SOURCE MATERIAL below:

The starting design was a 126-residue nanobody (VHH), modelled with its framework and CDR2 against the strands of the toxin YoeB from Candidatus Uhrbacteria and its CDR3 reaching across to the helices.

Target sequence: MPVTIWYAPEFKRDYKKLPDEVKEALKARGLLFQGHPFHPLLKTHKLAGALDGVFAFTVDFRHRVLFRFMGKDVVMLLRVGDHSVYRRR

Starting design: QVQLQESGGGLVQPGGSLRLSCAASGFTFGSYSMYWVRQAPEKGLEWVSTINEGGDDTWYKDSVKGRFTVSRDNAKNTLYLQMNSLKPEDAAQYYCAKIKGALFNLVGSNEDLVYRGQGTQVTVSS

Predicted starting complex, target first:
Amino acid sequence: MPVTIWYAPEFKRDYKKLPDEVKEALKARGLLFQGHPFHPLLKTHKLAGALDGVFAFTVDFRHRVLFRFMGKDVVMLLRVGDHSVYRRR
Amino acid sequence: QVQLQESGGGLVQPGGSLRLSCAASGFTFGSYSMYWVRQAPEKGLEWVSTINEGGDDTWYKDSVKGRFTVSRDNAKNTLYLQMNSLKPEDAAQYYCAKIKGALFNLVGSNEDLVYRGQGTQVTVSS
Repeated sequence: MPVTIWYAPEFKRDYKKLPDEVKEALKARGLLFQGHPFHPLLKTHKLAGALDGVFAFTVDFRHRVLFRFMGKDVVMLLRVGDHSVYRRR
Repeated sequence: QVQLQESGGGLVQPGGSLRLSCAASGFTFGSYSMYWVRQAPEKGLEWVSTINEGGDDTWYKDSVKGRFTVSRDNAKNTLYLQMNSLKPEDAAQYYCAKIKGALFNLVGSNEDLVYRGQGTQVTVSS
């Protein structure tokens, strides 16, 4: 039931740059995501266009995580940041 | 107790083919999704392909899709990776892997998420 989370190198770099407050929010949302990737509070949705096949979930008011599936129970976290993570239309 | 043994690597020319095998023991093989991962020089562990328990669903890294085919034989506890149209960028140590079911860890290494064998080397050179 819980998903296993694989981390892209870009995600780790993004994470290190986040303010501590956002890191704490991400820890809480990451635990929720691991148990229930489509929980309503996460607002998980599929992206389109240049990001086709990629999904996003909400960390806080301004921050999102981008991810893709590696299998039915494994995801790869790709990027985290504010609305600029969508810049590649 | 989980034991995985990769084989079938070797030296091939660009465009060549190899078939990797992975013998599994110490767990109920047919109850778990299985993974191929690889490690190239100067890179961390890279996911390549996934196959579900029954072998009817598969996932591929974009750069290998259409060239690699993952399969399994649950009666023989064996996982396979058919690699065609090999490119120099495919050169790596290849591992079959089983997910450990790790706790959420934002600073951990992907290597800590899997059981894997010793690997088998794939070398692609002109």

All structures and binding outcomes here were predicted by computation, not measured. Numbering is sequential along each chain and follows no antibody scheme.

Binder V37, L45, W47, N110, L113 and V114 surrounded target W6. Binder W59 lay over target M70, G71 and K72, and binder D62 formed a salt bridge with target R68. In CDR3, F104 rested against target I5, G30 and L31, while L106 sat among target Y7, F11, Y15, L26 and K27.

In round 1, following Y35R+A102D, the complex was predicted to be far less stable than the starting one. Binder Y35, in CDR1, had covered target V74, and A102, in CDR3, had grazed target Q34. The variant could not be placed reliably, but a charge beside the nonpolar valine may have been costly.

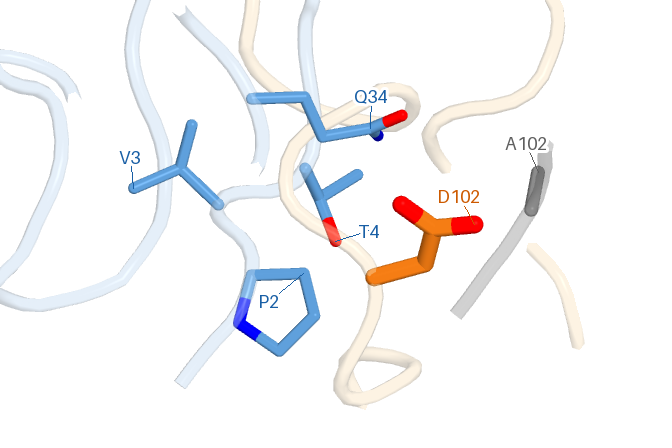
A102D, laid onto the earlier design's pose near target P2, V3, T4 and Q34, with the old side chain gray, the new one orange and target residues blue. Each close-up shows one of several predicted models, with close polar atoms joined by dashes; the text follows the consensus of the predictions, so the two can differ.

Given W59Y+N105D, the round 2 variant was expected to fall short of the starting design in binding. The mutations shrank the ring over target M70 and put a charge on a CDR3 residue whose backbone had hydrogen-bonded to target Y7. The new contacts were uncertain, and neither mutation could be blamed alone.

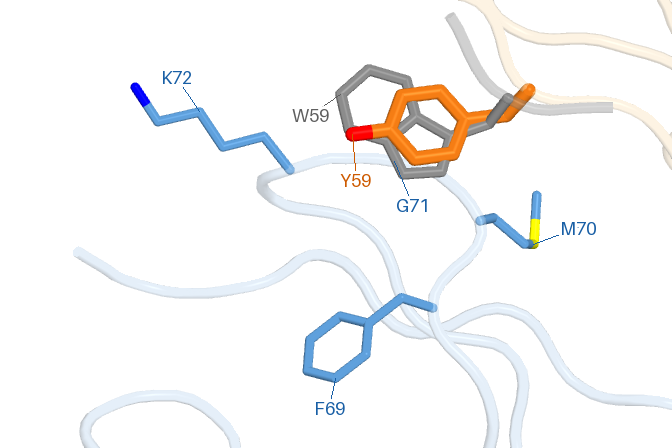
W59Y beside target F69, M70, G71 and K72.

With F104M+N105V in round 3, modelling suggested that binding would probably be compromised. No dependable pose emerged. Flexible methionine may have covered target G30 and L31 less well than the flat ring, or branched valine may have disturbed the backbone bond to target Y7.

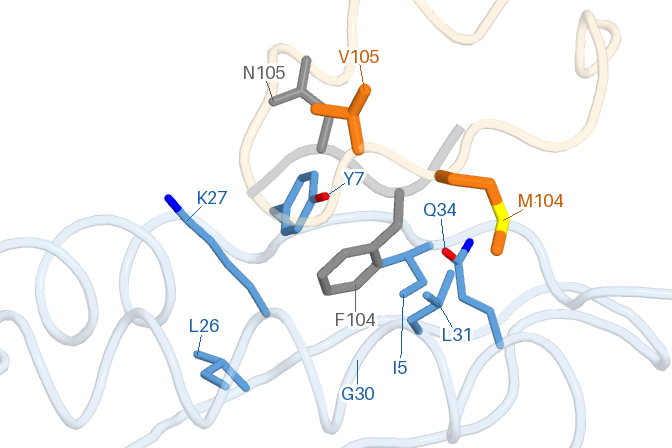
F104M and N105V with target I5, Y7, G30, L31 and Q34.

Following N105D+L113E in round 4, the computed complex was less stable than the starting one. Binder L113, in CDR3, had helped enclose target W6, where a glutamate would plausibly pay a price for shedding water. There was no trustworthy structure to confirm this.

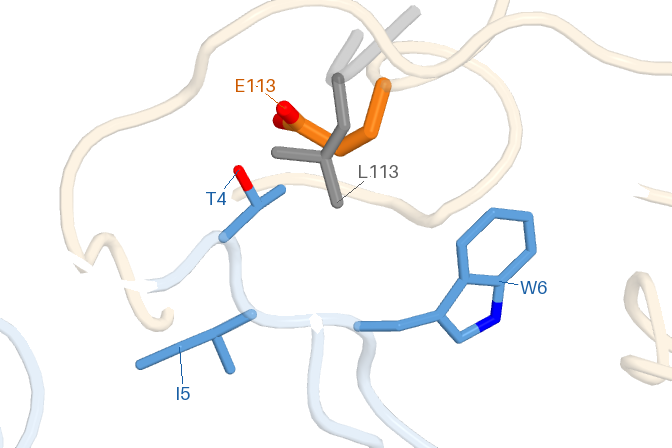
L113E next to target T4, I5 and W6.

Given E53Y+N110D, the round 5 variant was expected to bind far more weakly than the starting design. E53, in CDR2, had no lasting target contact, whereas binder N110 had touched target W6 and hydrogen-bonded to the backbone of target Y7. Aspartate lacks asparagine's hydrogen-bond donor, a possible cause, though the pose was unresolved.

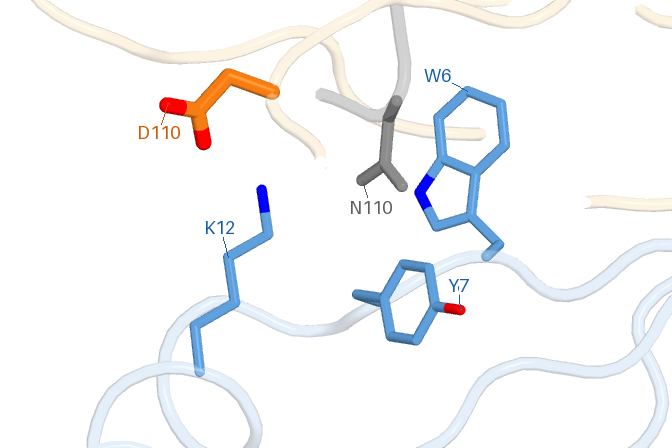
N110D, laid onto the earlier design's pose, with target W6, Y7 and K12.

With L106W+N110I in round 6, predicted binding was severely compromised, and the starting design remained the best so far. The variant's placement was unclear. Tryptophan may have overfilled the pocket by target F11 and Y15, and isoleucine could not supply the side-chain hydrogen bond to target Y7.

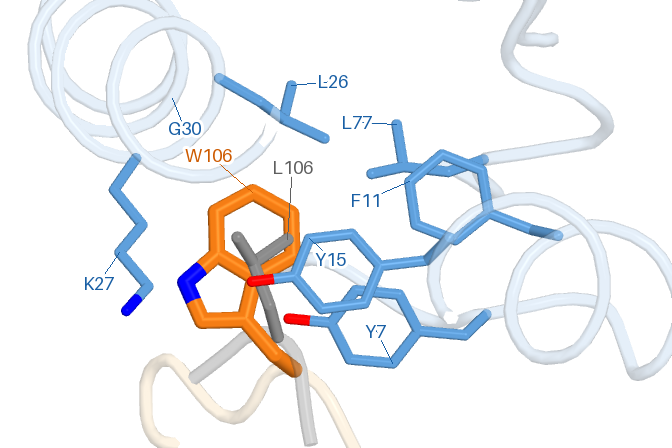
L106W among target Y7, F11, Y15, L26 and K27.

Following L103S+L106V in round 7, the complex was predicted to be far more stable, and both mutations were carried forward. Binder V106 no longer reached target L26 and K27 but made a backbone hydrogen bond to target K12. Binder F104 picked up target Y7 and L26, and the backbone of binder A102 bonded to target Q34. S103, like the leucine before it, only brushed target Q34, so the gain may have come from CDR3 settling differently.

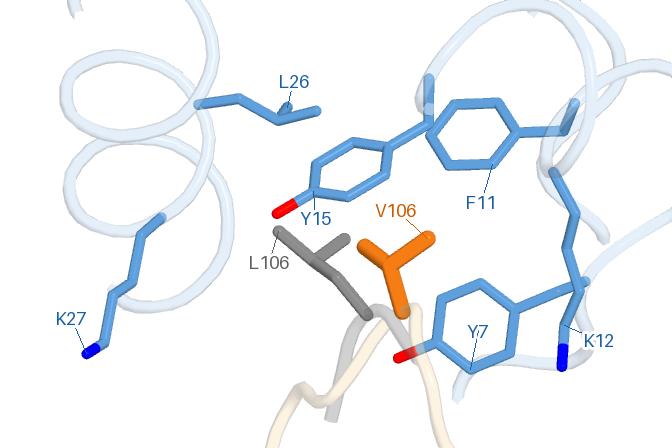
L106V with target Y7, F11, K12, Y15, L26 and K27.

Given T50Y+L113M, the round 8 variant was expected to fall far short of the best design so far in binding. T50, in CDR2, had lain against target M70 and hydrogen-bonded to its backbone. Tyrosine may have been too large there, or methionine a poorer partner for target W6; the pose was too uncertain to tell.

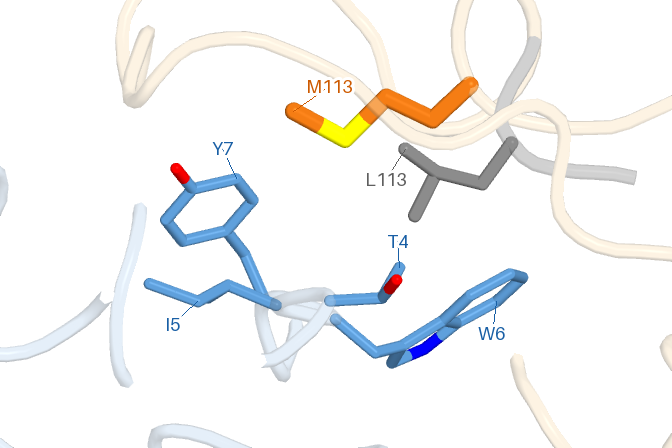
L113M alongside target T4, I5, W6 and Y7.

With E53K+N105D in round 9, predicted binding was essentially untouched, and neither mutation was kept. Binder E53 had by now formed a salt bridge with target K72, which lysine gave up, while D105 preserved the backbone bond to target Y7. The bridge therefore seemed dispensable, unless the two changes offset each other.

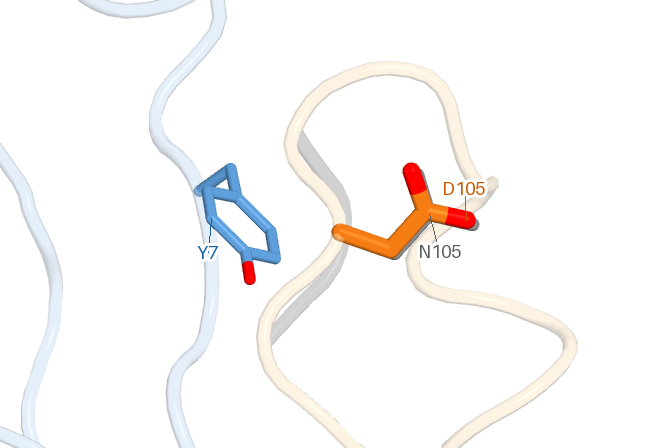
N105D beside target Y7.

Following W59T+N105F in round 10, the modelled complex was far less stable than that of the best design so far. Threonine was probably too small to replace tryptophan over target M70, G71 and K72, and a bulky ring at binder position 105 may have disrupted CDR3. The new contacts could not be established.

End of SOURCE MATERIAL.

PROBLEM TO WORK ON
Your reply should hold every line from the data that contains "bridge", copied in full.

RESPONSE BOX
Binder V37, L45, W47, N110, L113 and V114 surrounded target W6. Binder W59 lay over target M70, G71 and K72, and binder D62 formed a salt bridge with target R68. In CDR3, F104 rested against target I5, G30 and L31, while L106 sat among target Y7, F11, Y15, L26 and K27.
With E53K+N105D in round 9, predicted binding was essentially untouched, and neither mutation was kept. Binder E53 had by now formed a salt bridge with target K72, which lysine gave up, while D105 preserved the backbone bond to target Y7. The bridge therefore seemed dispensable, unless the two changes offset each other.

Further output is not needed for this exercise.